Berdasarkan informasi dari warga dari 5 Dapil yang kami kunjungi di Kota Kendari, rata-rata Caleg yang lolos di DPRD Kota Kendari, DPRD Provinsi Sulawesi Tenggara dan DPR RI Pusat melakukan kegiatan serangan uang atau biasa disebut masyarakat sebagai serangan fajar. Nominal serangan bervariasi tergantung tingkatannya. Untuk DPRD Kota Kendari, rata-rata Caleg menyerang kisaran Rp. 100.000 sampai Rp.350.000 untuk satu suara. Untuk DPRD Provinsi menyerang kisaran Rp.100.000 sampai Rp.200.000 untuk satu suara. Begitupun dengan Caleg DPR RI antara Rp.50.000 sampai Rp.100.000 per suara.
Dari hasil wawancara dengan salah satu teman Caleg menyatakan, beberapa Caleg yang duduk di DPRD Kota Kendari mengeluarkan cost politik plus politik uang kisaran 500 juta rupiah hingga diatas 1 milliar rupiah.

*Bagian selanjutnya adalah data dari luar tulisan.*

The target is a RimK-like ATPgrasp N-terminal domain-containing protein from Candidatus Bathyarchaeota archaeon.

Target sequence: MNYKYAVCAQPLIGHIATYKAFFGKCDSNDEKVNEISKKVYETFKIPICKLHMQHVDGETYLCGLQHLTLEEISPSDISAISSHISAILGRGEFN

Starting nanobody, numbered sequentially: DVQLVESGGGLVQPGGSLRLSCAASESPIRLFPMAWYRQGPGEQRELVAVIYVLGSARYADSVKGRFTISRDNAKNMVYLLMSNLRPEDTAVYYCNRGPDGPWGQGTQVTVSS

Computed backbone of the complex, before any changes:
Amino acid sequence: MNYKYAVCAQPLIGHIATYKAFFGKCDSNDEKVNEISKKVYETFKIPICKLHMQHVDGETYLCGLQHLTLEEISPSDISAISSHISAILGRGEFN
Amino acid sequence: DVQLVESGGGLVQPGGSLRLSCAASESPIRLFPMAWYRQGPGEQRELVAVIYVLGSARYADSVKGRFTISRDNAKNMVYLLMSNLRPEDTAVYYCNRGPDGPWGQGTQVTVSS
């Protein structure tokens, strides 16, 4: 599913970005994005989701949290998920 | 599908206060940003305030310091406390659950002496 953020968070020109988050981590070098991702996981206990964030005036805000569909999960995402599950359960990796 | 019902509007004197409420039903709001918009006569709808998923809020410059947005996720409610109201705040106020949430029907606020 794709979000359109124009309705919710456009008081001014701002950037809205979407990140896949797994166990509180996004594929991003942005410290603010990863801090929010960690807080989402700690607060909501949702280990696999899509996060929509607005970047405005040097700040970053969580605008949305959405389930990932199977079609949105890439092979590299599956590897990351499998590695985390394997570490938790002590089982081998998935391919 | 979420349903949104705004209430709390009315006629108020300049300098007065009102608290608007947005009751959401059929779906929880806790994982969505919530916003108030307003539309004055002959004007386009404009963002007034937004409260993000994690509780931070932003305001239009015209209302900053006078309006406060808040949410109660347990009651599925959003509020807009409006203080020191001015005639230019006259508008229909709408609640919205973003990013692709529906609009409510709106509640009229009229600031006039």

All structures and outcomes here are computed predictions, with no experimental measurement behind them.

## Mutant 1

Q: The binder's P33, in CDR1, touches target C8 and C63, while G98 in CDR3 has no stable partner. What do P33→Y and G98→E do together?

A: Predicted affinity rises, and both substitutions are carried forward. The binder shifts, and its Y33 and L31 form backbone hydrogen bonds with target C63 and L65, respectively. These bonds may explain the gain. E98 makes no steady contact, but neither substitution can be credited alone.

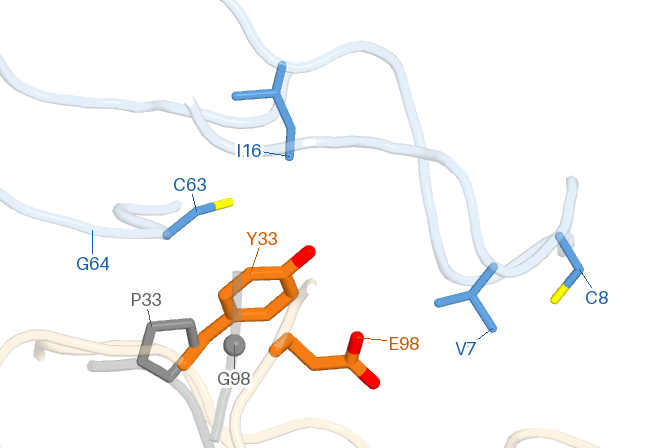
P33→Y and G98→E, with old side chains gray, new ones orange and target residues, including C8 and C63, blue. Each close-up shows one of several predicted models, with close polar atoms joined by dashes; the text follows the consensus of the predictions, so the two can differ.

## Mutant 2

Bahkan beberapa Caleg yang mengeluarkan uang 1 milliar rupiah, tetapi tidak terpilih menjadi anggota legislatif karena kalah banyak uang oleh lawannya.

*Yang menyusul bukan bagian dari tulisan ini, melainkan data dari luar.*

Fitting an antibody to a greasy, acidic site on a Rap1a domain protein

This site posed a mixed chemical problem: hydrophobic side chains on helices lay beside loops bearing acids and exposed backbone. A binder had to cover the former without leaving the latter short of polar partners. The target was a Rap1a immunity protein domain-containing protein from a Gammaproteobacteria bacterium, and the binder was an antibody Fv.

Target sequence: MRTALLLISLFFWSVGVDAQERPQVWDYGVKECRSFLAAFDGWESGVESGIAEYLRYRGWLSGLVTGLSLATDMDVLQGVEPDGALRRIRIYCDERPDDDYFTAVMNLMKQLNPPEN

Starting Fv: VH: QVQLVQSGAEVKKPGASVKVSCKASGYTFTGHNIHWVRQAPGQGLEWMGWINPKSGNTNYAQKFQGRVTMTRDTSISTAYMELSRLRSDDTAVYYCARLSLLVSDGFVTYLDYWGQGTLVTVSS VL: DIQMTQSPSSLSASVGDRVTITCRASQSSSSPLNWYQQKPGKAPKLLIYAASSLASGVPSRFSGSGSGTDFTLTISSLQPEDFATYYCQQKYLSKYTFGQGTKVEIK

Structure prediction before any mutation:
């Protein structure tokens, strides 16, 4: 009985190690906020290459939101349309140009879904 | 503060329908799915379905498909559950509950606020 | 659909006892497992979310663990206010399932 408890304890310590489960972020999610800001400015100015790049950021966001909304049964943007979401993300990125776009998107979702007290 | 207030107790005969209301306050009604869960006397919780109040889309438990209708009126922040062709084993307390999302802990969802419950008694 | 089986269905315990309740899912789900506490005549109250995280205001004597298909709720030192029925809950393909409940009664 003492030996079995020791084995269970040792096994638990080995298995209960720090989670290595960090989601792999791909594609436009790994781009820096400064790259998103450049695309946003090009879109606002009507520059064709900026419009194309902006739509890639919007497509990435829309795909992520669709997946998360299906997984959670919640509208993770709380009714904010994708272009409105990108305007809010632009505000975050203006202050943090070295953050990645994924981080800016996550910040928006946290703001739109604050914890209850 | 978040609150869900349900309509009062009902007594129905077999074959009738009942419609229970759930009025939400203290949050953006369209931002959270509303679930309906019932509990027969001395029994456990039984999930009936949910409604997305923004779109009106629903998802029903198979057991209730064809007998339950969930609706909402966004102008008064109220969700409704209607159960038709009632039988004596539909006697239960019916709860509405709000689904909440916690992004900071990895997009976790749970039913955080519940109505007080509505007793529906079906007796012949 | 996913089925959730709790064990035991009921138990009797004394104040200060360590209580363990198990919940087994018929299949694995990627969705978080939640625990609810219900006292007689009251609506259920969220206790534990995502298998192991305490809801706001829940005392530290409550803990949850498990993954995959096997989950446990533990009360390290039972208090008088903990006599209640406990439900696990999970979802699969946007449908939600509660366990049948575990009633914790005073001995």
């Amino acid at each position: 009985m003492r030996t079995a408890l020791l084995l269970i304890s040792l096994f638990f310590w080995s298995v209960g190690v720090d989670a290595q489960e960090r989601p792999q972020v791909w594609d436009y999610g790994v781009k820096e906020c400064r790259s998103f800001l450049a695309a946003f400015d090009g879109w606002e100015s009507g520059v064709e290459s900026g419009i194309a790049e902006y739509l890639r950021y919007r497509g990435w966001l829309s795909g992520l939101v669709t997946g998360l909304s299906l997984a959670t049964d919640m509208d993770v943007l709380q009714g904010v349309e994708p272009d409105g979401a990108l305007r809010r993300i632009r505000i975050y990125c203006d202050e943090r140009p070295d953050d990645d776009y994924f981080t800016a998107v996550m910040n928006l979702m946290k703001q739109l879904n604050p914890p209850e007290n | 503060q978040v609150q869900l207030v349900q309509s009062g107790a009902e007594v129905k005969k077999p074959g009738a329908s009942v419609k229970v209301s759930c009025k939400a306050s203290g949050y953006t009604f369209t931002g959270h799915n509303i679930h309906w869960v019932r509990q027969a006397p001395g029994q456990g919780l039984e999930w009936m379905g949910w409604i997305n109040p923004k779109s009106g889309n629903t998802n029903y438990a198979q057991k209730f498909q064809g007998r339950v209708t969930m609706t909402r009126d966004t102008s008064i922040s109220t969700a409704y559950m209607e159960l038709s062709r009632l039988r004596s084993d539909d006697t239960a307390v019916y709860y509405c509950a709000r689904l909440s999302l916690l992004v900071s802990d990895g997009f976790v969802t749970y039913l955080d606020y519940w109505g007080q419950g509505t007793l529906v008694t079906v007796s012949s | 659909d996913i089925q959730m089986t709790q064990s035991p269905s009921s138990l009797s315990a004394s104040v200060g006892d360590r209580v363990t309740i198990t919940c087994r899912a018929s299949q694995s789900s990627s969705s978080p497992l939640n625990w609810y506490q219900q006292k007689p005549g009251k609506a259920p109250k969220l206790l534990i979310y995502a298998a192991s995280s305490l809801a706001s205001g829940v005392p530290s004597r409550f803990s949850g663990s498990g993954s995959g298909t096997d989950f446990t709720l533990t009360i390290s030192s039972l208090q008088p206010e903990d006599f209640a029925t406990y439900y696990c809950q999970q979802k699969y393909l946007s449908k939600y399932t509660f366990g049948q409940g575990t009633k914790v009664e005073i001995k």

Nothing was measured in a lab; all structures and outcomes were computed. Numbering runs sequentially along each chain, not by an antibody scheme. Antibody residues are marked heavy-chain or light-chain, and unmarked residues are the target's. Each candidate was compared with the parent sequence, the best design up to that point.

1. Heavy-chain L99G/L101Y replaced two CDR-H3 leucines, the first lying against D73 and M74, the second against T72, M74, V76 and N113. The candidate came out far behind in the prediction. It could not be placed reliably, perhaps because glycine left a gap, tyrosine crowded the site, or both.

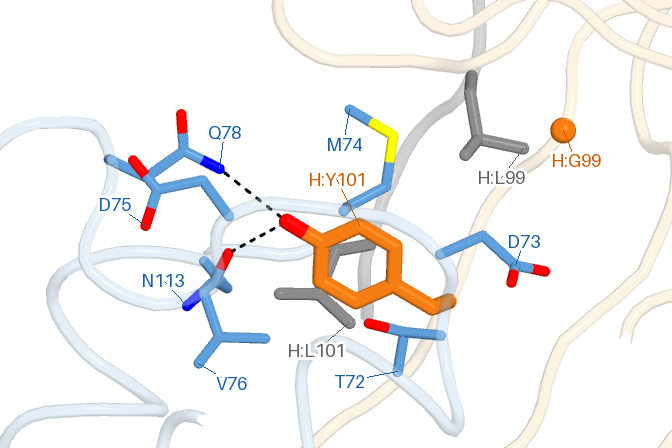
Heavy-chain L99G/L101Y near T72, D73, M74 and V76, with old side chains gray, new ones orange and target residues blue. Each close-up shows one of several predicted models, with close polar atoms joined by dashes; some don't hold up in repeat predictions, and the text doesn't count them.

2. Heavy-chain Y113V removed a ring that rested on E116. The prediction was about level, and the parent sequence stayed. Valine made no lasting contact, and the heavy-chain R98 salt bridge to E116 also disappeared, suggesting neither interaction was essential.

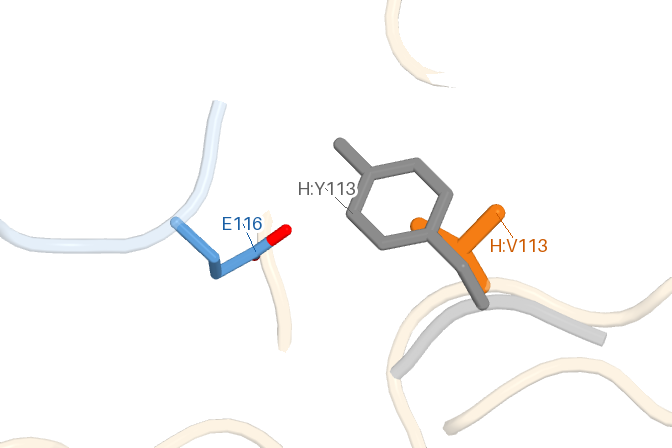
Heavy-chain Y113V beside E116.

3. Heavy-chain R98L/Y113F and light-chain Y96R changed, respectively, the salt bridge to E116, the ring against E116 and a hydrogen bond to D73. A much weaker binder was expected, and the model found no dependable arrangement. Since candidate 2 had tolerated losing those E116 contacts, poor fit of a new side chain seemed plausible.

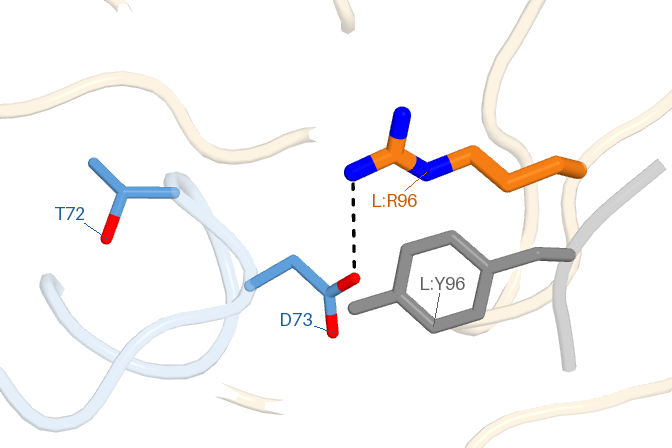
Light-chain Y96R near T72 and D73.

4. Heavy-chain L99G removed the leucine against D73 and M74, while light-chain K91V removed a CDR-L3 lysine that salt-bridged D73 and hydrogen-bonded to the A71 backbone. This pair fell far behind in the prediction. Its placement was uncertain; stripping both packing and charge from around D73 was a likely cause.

Menurut teman caleg itu, beberapa Calon Legislatif (CALEG) Kota Kendari rela mengeluarkan uang hingga milliaran rupiah karena memang caleg mendapatkan uang lebih banyak lagi ketika terpilih menjadi Anggota Legislatif Kota Kendari. Pendapatan Caleg dari gaji plus tunjangan mencapai 39 juta rupiah per bulan. Itu belum termasuk dana reses yang jumlahnya puluhan juta setiap tahun. Tetapi gaji dan dana reses tidak seberapa, dibandingkan dengan dana aspirasi yang didapatkan setiap Anggota Legislatif yang jumlahnya mencapai milliaran rupiah selama duduk di DPRD Kota Kendari.
"Target politik uang bagi pemilih saat pemilihan Caleg bukan hanya berlaku di daerah yang penduduknya relatif miskin, tetapi juga berlaku bagi perumahan kelas tengah hingga perumahan yang rata-rata punya mobil di Kota Kendari", cerita teman caleg.
Pelaku yang biasa menjalankan politik uang adalah orang setempat yang telah ditunjuk sebagai tim sukses Caleg tersebut. Caleg pelaku politik uang tidak lagi berdasarkan ideologi, tapi hampir semua caleg partai melakukan politik uang, mulai dari partai agamais, nasionalis hingga lokalitas. Caleg partai PKS, PAN, DEMOKRAT, GERINDRA, PDIP, NASDEM, GOLKAR dan seterusnya, terlibat semua dalam politik uang demi merebut kursi legislatif di DPRD Kota Kendari, DPRD Sulawesi Tenggara hingga DPR RI. Namun tak satupun pelakunya yang tertangkap tangan.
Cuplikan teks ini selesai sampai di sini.